Hey there! 

I've just sort of been hanging out on the boards for the last few months or so, and I thought it was time to say "hi" to everyone. ^_^

I'm a 5 foot, 23 year-old female, married, was hoping to start a family soon, am attending college, and am in poor health (chronic asthma, chronic mild/moderate eczema, food/environmental allergies, and other conditions that my PCP is currently exploring). I have been sick for most of my life, but was only diagnosed with IIH in August of 2015. 

My symptoms for IIH became noticeable in June of 2015, I thought I just had a headache due to a history of migraines, and put off seeing the doctor for a month. I was initially diagnosed with a sinus infection and a tension headache, and sent home. The following week, my eyes began to cross with no explanation; I had a previously scheduled appointment with my allergist, informed her of what was going on, she addressed it as if it was caused by a sinus infection.
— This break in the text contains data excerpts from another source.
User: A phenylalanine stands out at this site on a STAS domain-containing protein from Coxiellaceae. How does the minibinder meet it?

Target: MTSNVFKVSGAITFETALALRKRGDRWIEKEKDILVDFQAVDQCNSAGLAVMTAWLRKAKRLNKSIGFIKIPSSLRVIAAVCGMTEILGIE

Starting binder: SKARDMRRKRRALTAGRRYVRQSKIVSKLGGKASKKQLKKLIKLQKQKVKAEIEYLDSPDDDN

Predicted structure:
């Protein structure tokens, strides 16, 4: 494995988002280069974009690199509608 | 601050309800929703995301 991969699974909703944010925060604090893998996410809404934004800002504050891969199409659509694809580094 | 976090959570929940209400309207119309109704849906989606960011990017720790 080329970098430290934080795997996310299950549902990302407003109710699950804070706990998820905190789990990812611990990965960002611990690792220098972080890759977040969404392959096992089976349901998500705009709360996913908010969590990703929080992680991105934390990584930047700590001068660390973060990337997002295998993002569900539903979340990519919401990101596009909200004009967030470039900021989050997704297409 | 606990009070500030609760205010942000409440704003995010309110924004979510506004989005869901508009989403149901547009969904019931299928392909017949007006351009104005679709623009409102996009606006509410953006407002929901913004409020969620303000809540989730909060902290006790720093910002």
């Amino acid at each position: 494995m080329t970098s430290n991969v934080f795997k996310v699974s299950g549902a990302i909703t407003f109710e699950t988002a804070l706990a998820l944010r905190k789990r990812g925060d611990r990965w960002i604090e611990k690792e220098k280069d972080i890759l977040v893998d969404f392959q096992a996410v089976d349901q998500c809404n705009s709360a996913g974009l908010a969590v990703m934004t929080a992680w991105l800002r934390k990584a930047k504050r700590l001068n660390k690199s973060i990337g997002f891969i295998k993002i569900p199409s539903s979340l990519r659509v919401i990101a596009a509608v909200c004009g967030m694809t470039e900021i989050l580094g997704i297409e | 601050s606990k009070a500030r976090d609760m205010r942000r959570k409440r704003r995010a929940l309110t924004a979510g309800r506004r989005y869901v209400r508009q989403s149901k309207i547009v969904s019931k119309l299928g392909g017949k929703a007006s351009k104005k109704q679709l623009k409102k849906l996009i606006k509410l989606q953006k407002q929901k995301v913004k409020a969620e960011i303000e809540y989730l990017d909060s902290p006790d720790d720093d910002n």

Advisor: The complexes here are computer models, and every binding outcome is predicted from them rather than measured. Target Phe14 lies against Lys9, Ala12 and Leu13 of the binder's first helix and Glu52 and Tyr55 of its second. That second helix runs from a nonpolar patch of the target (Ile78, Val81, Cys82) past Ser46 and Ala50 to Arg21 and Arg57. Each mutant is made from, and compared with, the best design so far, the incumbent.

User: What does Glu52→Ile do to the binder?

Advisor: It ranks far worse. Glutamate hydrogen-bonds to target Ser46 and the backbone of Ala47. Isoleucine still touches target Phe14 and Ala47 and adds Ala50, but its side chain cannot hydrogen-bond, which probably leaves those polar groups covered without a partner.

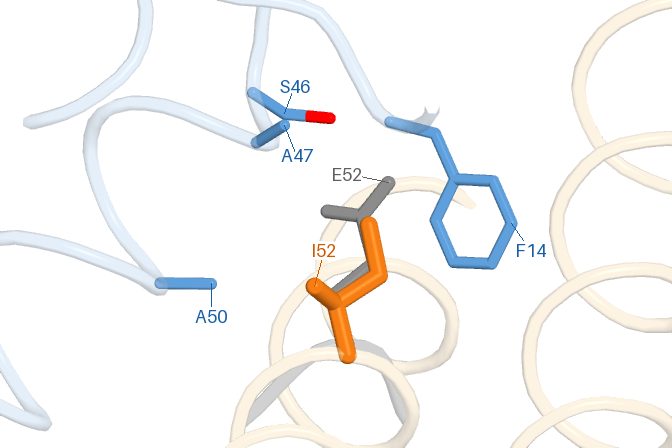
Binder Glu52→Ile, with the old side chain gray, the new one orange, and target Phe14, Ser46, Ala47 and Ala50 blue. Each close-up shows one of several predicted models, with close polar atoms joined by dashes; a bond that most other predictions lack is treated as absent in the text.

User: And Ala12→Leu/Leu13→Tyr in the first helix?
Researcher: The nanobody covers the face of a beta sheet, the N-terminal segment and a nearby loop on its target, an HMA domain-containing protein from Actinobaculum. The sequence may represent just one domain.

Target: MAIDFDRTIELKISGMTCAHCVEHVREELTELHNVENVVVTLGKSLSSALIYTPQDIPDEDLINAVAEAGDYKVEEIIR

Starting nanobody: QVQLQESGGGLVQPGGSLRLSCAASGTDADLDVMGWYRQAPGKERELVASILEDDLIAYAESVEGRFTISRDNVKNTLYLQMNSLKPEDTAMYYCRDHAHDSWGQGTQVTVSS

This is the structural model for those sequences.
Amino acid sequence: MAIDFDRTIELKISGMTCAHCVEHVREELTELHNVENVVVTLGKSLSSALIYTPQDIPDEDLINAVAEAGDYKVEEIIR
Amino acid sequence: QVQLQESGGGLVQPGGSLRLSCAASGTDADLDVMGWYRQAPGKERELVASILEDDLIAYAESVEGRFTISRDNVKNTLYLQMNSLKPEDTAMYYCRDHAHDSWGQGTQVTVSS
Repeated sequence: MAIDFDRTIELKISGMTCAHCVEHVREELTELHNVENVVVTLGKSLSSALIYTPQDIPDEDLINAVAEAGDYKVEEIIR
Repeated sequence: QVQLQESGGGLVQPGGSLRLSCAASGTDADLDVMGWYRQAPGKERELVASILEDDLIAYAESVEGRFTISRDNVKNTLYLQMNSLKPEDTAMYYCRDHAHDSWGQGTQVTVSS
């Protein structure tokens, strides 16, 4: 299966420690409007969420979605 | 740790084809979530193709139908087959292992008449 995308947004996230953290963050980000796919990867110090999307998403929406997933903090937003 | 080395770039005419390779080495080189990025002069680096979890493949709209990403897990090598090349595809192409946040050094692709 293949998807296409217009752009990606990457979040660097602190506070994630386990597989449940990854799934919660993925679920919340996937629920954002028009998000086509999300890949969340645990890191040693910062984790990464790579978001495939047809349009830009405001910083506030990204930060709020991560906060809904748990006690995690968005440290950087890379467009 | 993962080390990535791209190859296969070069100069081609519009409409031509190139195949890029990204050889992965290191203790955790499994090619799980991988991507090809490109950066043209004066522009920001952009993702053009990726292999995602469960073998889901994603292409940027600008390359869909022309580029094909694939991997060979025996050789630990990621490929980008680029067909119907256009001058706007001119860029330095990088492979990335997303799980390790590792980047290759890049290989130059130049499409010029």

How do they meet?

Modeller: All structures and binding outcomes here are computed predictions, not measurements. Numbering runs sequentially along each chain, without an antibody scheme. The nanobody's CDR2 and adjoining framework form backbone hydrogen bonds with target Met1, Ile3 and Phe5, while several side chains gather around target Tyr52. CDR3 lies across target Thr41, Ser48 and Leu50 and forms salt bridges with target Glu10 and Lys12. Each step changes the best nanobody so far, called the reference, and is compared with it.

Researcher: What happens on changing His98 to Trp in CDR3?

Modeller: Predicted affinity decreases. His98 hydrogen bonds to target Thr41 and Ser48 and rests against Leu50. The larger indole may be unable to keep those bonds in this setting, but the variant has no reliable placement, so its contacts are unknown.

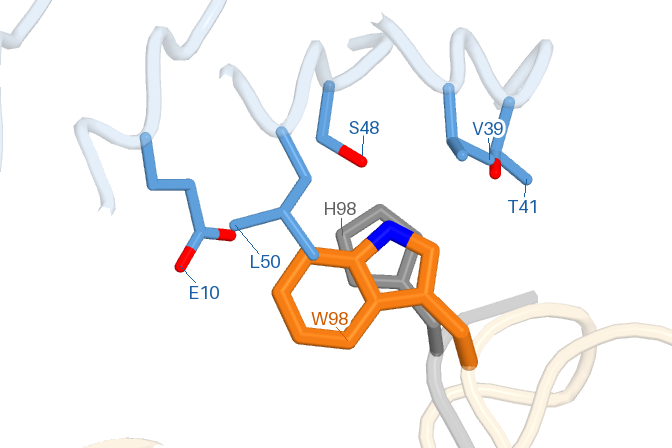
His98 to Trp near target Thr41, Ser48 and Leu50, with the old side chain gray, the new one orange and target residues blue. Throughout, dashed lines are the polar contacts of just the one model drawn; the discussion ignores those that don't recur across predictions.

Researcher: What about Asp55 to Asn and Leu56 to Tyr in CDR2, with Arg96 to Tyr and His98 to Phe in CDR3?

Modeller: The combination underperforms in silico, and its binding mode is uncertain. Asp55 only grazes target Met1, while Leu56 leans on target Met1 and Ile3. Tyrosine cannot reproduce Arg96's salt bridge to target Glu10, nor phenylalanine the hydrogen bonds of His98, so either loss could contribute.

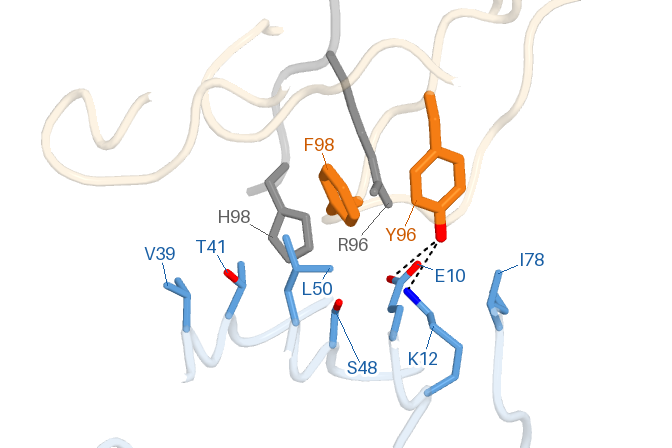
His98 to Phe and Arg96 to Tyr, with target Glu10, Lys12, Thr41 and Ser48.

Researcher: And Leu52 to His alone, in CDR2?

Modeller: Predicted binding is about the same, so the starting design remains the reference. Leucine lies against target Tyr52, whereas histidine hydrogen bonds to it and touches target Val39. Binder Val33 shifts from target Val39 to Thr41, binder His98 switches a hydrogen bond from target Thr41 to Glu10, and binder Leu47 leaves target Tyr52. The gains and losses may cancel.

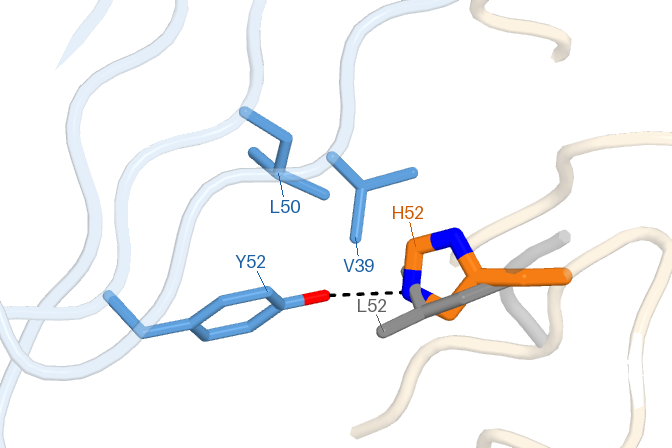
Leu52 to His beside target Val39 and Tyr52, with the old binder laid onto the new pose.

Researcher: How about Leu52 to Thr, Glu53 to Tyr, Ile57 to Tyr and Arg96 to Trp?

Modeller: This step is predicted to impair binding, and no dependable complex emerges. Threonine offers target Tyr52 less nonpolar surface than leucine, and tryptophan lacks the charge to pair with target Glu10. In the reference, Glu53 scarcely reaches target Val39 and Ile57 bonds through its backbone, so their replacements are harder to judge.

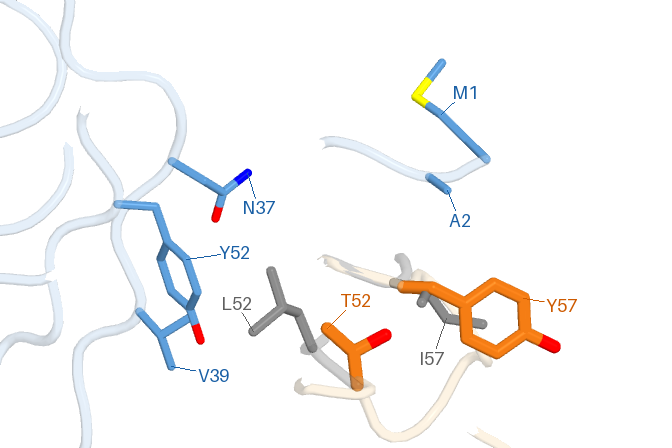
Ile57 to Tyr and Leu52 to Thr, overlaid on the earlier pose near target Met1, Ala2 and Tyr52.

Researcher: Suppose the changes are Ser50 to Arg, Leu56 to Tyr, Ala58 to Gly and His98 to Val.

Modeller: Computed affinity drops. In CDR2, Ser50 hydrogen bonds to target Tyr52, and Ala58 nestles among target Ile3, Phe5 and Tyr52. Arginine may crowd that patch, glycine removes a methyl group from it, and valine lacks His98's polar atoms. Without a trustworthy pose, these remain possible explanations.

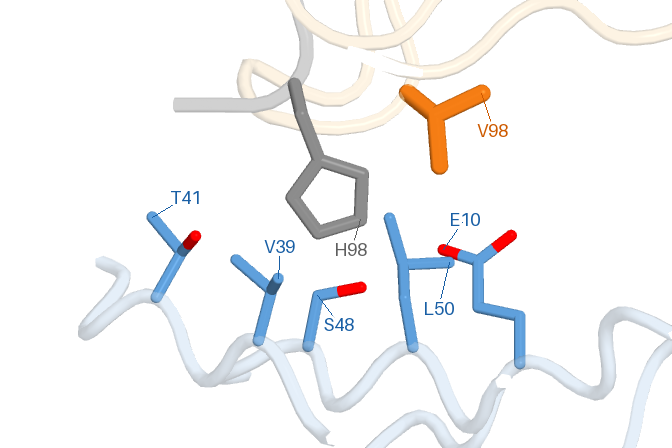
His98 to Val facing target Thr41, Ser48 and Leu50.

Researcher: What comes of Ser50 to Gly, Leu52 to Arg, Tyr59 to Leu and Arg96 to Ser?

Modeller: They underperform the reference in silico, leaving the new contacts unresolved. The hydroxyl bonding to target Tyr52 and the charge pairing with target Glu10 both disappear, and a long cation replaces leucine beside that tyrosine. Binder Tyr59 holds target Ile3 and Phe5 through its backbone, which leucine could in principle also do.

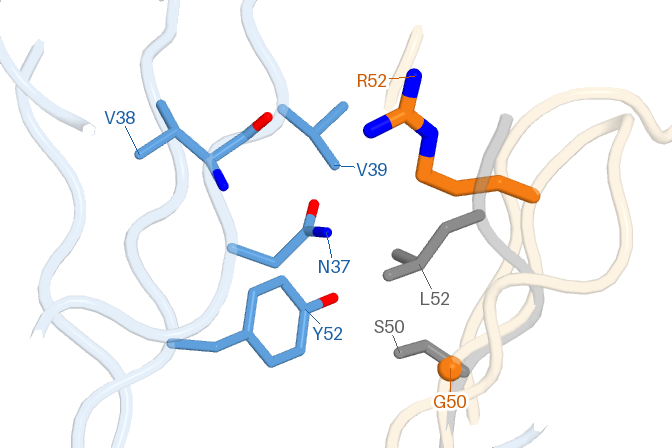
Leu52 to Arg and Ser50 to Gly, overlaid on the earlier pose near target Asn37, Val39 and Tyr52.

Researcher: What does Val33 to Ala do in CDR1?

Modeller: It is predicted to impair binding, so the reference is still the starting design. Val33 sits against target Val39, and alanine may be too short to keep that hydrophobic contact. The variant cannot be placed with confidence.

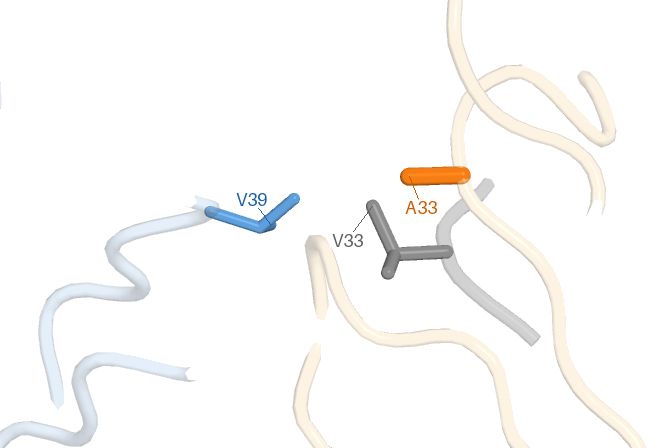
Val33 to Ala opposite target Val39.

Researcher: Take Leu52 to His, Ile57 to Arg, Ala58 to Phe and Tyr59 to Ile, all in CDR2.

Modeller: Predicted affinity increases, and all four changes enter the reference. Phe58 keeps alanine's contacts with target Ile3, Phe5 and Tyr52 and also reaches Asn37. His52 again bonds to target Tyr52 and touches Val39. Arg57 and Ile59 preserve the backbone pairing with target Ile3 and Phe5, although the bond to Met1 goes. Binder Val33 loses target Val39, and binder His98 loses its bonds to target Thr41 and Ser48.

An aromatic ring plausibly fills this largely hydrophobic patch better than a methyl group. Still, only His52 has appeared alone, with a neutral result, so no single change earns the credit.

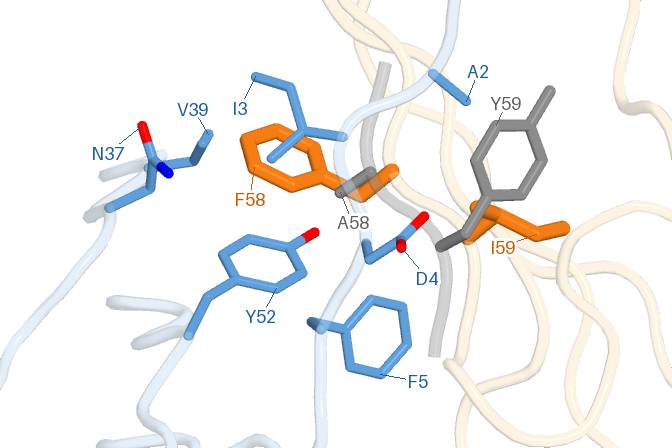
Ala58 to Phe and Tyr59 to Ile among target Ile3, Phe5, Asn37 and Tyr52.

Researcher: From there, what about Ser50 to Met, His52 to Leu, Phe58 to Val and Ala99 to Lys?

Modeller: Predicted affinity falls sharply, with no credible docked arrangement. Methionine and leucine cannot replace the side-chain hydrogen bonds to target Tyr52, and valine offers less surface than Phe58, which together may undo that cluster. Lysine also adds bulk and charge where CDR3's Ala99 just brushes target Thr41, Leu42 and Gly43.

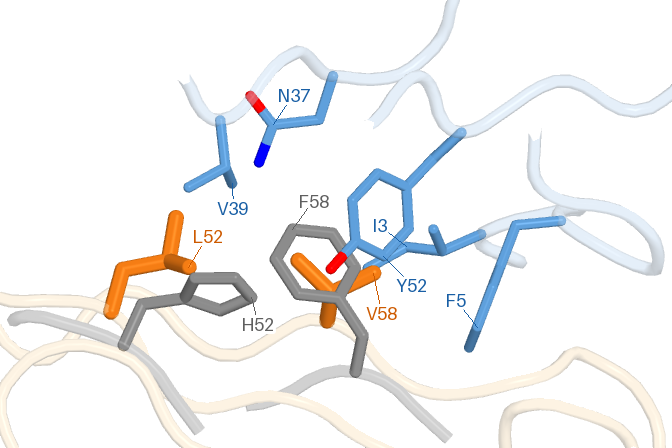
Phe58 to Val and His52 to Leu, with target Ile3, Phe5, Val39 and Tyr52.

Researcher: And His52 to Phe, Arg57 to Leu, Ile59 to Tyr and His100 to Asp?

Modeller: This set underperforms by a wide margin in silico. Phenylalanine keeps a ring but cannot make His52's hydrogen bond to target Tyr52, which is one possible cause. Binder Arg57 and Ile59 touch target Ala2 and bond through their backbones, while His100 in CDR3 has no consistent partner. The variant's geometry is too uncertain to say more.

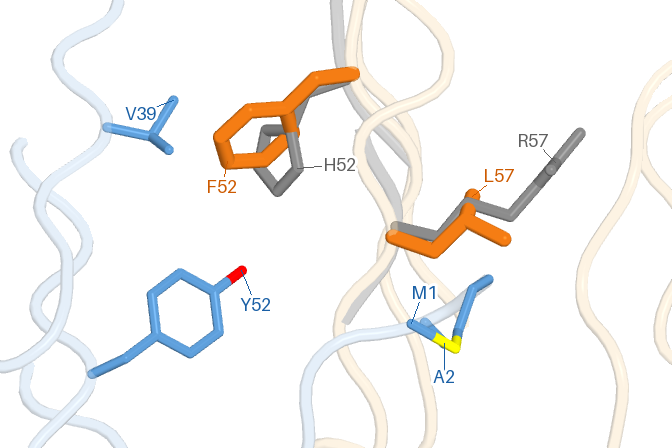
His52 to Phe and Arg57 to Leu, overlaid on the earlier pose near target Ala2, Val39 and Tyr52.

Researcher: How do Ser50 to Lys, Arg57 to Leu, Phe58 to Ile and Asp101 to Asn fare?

Two weeks later, I ended up at an optometrist's office for the eye crossing and was immediately sent to another  specialist who did further imaging and sent me for an MRI and blood work because she saw papilledema with a 6th nerve palsy and was immediately concerned. I was then sent to a neurologist at the beginning of the following week, with no update as to what was happening and was informed that I potentially had IIH and would need a lumbar puncture to confirm. That Thursday, it was confirmed, I was put on 500mg of Diamox, increased to 1500mg within the next month, and sent home. After moving states with my husband, my current neurologist prescribed me Topamax because the side effects of the Diamox were too much to cope with daily. Currently, we are planning a discussion within the next week to figure out the next step before any surgeries since the Topamax does not appear to be working and I am still having blurring/swelling in my optic nerve. 

It's been nerve-wrecking reading over all the information, or the lack of information, that there is on IIH, and it's been a struggle for my husband and I now that we're dwindling out of options for treatment that don't involve surgeries. 

~Best of luck! 
Mmidl

Welcome to the group! I'm sorry to hear that medications don't seem to be working. They worked for me at first, but I ended up with a Lumbar Shunt and 15 years later had a Ventricular Shunt installed. They do have other options available now, such as optic nerve sheath fenestrations and venous sinus stenting. You can find more information regarding these procedures at http://www.ihaveiih.com/f59-iih-surgery-and-information and under the General Discussions tab.

Some members have found relief with alternative therapies such as reiki, acupuncture, etc. http://www.ihaveiih.com/f13-alternative-therapy. Others, have found some success in changing their diets http://www.ihaveiih.com/f36-diets. There is unfortunately no cure, but finding the right combination can relieve some symptoms and side effects of medications.

Look through the information and let us know if you have any questions or concerns. We will do our best to answer them or at least point you in the right direction. We are also here to provide you with emotional support because we know how overwhelming and scary this process can be. Please let us know if there's anything we can do to help!

Take care,
Julie

Will keep my fingers crossed..let us know if we can help in any way!